▶ _Work to be completed_:
Taking the data below, please print only the lines from the line holding "Arg101 in CDR3" to the line holding "Leu29 in CDR1", inclusive, with pictures omitted.

═════ Records for this exercise ═════

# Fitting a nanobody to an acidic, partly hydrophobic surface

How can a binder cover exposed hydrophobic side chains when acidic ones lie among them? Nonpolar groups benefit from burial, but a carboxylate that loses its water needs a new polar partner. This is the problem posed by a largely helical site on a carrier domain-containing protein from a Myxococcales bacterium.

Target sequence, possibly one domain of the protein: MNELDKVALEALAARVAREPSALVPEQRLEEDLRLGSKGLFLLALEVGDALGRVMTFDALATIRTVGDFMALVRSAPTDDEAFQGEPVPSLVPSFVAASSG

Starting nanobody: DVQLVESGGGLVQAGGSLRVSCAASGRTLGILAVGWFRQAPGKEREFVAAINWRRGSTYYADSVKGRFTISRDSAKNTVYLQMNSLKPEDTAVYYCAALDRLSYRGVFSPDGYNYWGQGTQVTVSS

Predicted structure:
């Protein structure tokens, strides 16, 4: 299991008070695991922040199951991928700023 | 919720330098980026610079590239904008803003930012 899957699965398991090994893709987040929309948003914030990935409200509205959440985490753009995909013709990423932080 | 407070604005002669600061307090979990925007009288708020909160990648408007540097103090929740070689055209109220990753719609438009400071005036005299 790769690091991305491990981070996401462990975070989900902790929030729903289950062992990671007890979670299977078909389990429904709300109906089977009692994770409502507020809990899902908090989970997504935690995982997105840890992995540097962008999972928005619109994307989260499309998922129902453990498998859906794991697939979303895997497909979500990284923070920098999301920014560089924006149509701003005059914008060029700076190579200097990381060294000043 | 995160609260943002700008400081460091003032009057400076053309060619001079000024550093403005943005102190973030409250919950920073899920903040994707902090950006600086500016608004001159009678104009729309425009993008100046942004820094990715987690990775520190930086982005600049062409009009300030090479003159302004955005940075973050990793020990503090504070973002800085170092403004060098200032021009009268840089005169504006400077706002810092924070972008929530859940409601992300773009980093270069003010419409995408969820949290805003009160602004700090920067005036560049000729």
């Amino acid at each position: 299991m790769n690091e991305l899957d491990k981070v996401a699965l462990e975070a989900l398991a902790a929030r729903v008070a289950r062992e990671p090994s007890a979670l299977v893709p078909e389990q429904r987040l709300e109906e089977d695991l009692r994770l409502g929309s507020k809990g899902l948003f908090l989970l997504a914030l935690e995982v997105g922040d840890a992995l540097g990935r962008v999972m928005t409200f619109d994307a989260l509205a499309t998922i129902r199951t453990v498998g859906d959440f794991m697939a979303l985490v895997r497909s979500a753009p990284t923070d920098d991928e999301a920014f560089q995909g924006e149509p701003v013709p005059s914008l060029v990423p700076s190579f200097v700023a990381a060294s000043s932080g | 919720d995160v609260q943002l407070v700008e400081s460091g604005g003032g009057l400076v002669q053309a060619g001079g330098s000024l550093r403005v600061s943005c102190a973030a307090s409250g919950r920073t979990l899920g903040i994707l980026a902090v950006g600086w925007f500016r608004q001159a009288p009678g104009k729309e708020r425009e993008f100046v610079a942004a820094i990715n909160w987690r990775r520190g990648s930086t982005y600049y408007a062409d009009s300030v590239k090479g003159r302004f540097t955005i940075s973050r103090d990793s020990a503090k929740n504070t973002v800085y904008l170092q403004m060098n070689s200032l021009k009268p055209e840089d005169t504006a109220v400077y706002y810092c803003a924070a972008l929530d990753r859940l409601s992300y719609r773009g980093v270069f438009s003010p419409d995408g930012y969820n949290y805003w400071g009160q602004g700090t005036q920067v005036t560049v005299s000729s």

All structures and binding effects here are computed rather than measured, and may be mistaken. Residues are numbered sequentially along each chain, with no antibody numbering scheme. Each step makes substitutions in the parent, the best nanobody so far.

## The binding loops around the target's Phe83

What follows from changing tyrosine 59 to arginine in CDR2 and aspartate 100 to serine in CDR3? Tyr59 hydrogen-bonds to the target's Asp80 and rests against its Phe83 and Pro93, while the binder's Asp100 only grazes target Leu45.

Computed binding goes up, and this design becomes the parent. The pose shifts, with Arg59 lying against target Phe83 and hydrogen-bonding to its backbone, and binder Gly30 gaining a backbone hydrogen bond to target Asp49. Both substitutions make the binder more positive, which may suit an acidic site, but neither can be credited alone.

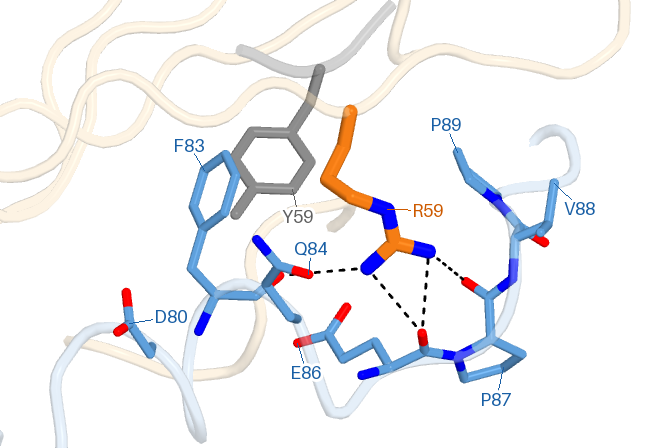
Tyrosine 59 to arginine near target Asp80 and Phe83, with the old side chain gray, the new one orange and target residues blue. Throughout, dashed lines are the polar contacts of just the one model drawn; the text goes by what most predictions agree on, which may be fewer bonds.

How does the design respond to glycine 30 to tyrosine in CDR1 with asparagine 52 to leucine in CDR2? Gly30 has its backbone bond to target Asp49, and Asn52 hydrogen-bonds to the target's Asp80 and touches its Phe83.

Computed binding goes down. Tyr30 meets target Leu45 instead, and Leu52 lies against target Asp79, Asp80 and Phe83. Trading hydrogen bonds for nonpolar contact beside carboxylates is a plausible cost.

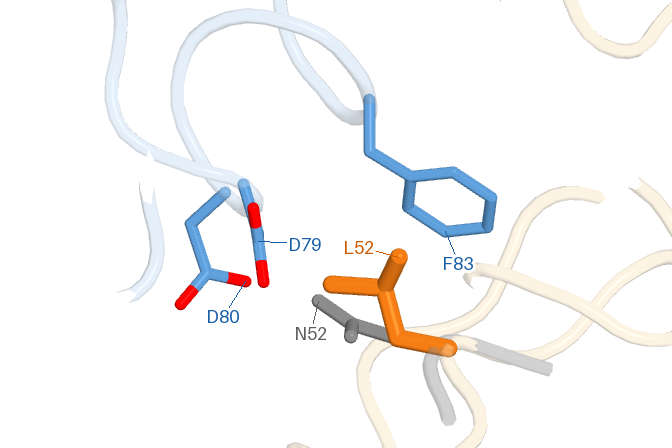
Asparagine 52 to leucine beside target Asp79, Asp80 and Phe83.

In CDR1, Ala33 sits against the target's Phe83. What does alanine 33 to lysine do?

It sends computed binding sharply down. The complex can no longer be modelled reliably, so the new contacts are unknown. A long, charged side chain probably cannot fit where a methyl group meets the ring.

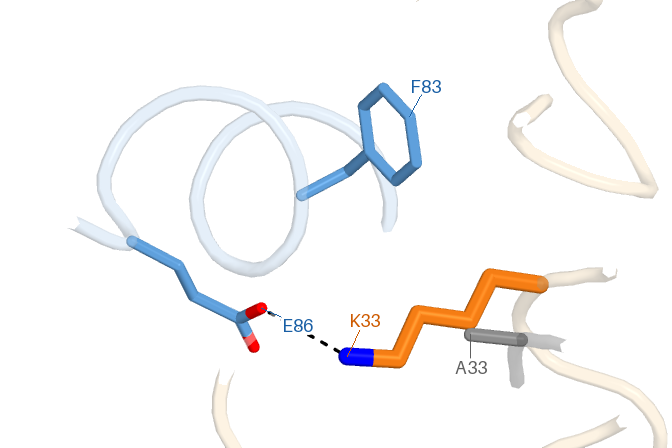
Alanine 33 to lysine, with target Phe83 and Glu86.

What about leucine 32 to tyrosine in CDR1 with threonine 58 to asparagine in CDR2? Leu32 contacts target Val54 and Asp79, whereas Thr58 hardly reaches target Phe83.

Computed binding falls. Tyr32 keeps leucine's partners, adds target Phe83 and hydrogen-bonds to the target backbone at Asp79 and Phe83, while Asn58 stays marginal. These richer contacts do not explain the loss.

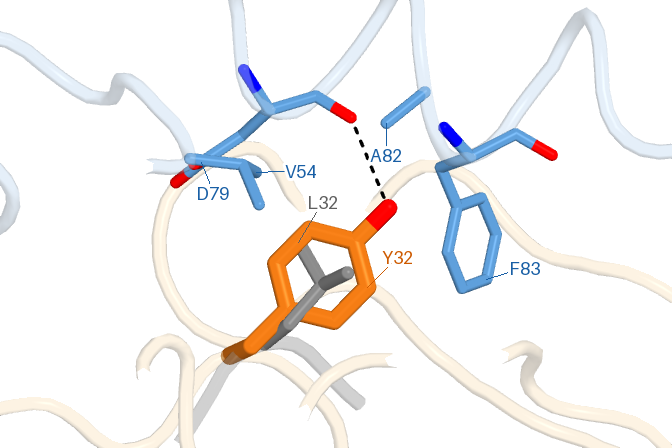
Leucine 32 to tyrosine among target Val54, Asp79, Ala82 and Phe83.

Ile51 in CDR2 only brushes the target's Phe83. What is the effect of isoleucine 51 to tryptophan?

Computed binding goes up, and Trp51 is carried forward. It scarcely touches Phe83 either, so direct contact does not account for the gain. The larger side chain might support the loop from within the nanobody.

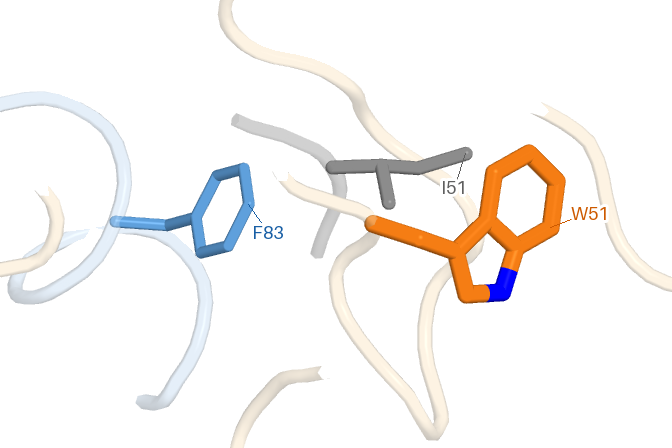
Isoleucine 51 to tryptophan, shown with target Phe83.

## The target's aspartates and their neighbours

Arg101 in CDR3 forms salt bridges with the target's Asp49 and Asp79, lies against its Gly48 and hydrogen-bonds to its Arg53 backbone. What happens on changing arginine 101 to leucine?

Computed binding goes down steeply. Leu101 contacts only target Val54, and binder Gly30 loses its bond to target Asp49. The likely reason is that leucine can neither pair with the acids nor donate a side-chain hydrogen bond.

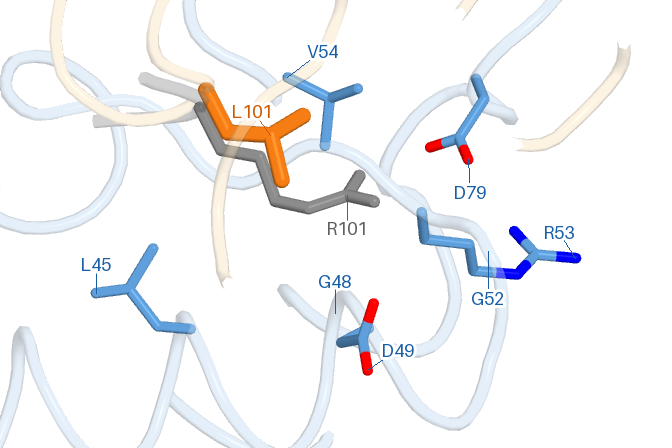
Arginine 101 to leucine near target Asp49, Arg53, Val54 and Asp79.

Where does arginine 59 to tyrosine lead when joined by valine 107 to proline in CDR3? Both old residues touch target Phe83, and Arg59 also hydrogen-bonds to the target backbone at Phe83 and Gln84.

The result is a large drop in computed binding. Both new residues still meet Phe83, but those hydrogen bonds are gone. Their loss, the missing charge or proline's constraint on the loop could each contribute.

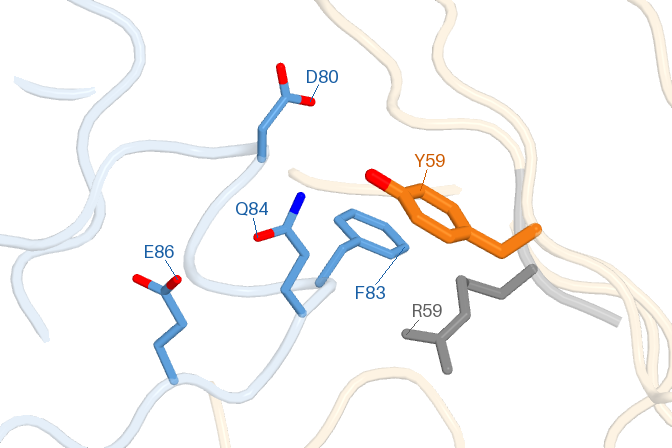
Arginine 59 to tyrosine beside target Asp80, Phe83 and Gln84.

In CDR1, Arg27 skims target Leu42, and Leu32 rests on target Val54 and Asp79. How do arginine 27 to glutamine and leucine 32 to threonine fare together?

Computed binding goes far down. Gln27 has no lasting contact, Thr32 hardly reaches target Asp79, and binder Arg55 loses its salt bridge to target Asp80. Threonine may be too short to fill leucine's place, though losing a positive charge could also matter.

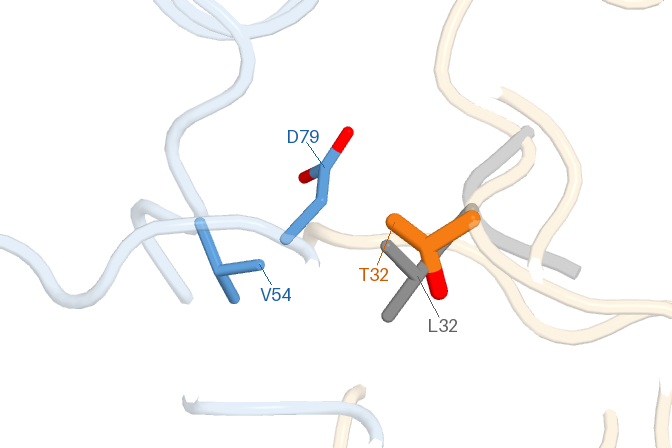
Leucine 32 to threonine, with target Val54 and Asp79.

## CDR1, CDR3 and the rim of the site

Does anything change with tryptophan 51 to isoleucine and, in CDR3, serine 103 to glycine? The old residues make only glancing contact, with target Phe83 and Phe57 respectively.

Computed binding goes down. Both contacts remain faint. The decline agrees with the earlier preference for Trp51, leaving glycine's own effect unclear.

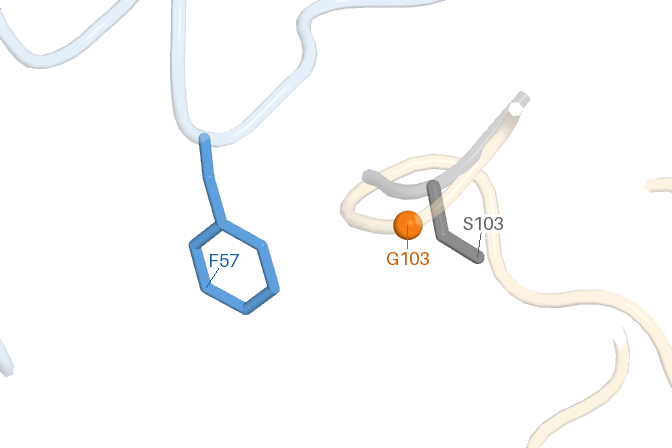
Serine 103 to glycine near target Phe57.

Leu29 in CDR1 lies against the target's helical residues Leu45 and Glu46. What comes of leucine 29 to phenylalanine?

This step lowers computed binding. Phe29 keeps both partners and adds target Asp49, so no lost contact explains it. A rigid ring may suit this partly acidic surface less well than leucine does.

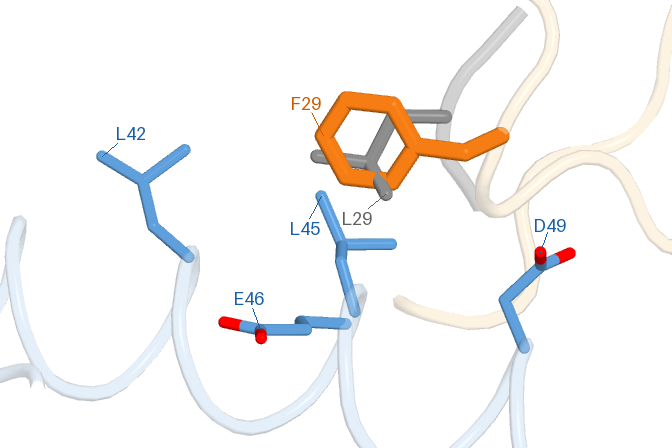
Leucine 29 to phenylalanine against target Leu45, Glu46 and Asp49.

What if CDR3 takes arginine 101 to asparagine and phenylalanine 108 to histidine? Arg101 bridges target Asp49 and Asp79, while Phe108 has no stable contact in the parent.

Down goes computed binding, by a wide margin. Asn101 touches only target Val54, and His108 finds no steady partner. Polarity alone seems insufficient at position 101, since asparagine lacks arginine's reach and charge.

═════

▶ _Output for this exercise_:
Arg101 in CDR3 forms salt bridges with the target's Asp49 and Asp79, lies against its Gly48 and hydrogen-bonds to its Arg53 backbone. What happens on changing arginine 101 to leucine?

Computed binding goes down steeply. Leu101 contacts only target Val54, and binder Gly30 loses its bond to target Asp49. The likely reason is that leucine can neither pair with the acids nor donate a side-chain hydrogen bond.

Arginine 101 to leucine near target Asp49, Arg53, Val54 and Asp79.

Where does arginine 59 to tyrosine lead when joined by valine 107 to proline in CDR3? Both old residues touch target Phe83, and Arg59 also hydrogen-bonds to the target backbone at Phe83 and Gln84.

The result is a large drop in computed binding. Both new residues still meet Phe83, but those hydrogen bonds are gone. Their loss, the missing charge or proline's constraint on the loop could each contribute.

Arginine 59 to tyrosine beside target Asp80, Phe83 and Gln84.

In CDR1, Arg27 skims target Leu42, and Leu32 rests on target Val54 and Asp79. How do arginine 27 to glutamine and leucine 32 to threonine fare together?

Computed binding goes far down. Gln27 has no lasting contact, Thr32 hardly reaches target Asp79, and binder Arg55 loses its salt bridge to target Asp80. Threonine may be too short to fill leucine's place, though losing a positive charge could also matter.

Leucine 32 to threonine, with target Val54 and Asp79.

## CDR1, CDR3 and the rim of the site

Does anything change with tryptophan 51 to isoleucine and, in CDR3, serine 103 to glycine? The old residues make only glancing contact, with target Phe83 and Phe57 respectively.

Computed binding goes down. Both contacts remain faint. The decline agrees with the earlier preference for Trp51, leaving glycine's own effect unclear.

Serine 103 to glycine near target Phe57.

Leu29 in CDR1 lies against the target's helical residues Leu45 and Glu46. What comes of leucine 29 to phenylalanine?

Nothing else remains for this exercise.